The Senate Judiciary Committee will wrap up its fourth and final day of hearings on the nomination of Ketanji Brown Jackson to become the first Black woman on the Supreme Court.
Chairman Sen. Dick Durbin, D-Ill., is expected to hold the committee vote on April 4 to send the nomination to the full Senate.
Even if all 11 Republicans on the committee vote to block Jackson’s groundbreaking nomination, Democrats can still push it to the full Senate for approval.
“A tie vote doesn’t stop us,” Durbin declared late Wednesday night.
Legal interest groups, including the American Bar Association and civil rights organizations, will testify about Jackson’s qualifications for the court. In contrast, conservative outside groups will likely warn about her liberal views.
The more high-minded debate comes after a marathon two-day barrage of questioning from senators that some GOP lawmakers occasionally turned into a circus with repeated interruptions and outlandish lines of questioning and props.

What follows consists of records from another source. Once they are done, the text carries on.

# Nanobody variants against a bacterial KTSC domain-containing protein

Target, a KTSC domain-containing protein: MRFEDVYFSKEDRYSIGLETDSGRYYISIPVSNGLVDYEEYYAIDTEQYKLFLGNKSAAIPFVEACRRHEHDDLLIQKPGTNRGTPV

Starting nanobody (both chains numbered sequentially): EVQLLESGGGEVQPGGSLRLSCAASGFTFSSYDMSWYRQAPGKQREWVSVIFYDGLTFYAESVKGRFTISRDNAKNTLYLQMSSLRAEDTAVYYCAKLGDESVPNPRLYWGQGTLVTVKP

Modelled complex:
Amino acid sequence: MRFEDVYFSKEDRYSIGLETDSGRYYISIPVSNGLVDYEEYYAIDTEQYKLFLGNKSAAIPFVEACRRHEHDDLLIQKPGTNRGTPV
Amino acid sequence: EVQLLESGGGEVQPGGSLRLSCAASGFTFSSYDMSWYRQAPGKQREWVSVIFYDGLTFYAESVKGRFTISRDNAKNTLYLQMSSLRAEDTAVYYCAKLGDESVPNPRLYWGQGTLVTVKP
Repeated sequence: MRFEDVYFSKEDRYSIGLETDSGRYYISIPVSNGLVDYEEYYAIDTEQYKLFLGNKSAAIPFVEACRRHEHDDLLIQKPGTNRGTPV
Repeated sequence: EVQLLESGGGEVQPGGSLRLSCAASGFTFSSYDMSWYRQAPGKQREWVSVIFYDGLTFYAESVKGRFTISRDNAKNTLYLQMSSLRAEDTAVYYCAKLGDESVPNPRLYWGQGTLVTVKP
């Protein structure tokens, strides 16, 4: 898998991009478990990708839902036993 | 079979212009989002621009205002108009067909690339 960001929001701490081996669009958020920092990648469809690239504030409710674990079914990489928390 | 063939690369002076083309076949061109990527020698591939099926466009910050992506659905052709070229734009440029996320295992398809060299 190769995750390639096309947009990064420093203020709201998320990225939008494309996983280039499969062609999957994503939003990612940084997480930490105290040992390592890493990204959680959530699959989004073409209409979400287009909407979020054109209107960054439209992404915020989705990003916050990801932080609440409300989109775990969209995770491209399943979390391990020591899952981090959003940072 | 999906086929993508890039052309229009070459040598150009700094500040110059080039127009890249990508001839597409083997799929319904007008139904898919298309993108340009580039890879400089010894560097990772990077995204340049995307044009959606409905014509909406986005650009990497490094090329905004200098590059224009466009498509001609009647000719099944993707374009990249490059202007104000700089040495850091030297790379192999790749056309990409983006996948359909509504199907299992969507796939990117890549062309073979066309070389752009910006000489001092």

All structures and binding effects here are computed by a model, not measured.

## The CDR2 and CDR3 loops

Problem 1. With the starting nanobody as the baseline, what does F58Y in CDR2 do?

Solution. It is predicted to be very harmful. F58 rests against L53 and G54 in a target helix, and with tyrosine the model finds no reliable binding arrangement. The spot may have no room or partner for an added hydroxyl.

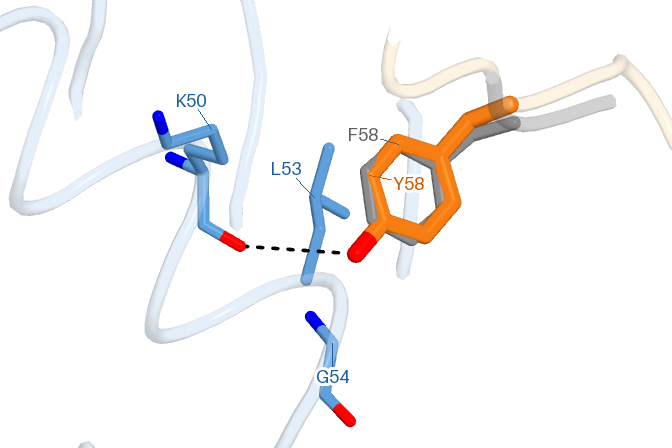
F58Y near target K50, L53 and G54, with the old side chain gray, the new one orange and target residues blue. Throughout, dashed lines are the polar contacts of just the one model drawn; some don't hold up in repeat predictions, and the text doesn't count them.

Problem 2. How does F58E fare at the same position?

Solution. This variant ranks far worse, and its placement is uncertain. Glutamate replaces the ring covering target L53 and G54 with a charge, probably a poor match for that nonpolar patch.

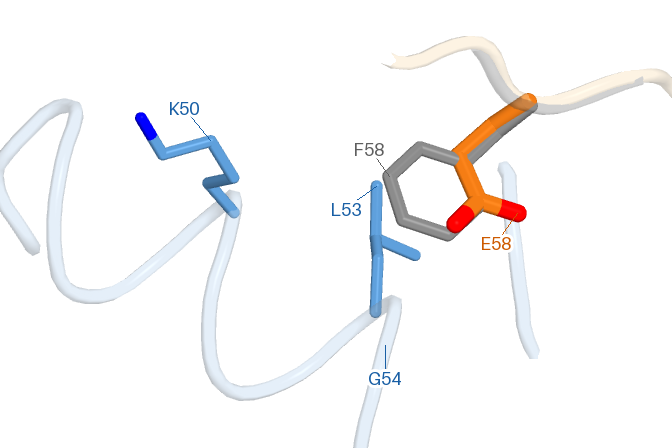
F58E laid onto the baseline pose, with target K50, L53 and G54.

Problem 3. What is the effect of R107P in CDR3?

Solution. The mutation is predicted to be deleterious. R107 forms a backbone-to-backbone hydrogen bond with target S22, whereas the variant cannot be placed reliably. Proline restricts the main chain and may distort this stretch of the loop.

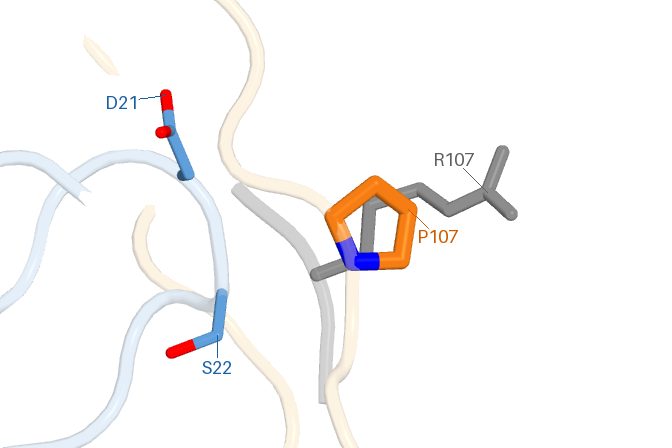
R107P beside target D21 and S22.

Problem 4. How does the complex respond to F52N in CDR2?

The GOP criticism at her confirmation hearing was punctuated with effusive praise from Democrats, and by reflections on the historic nature of her nomination.
None was more riveting than Sen. Cory Booker, D-N.J., who drew tears from Jackson when he praised her as a credit to their African-American ancestors.
“I know what it’s taken for you to sit here in this seat,” he said. “You have earned this spot.”
Jackson, a respected appeals court judge, would become the third African American to sit on the court and only the sixth woman in its 233-year history.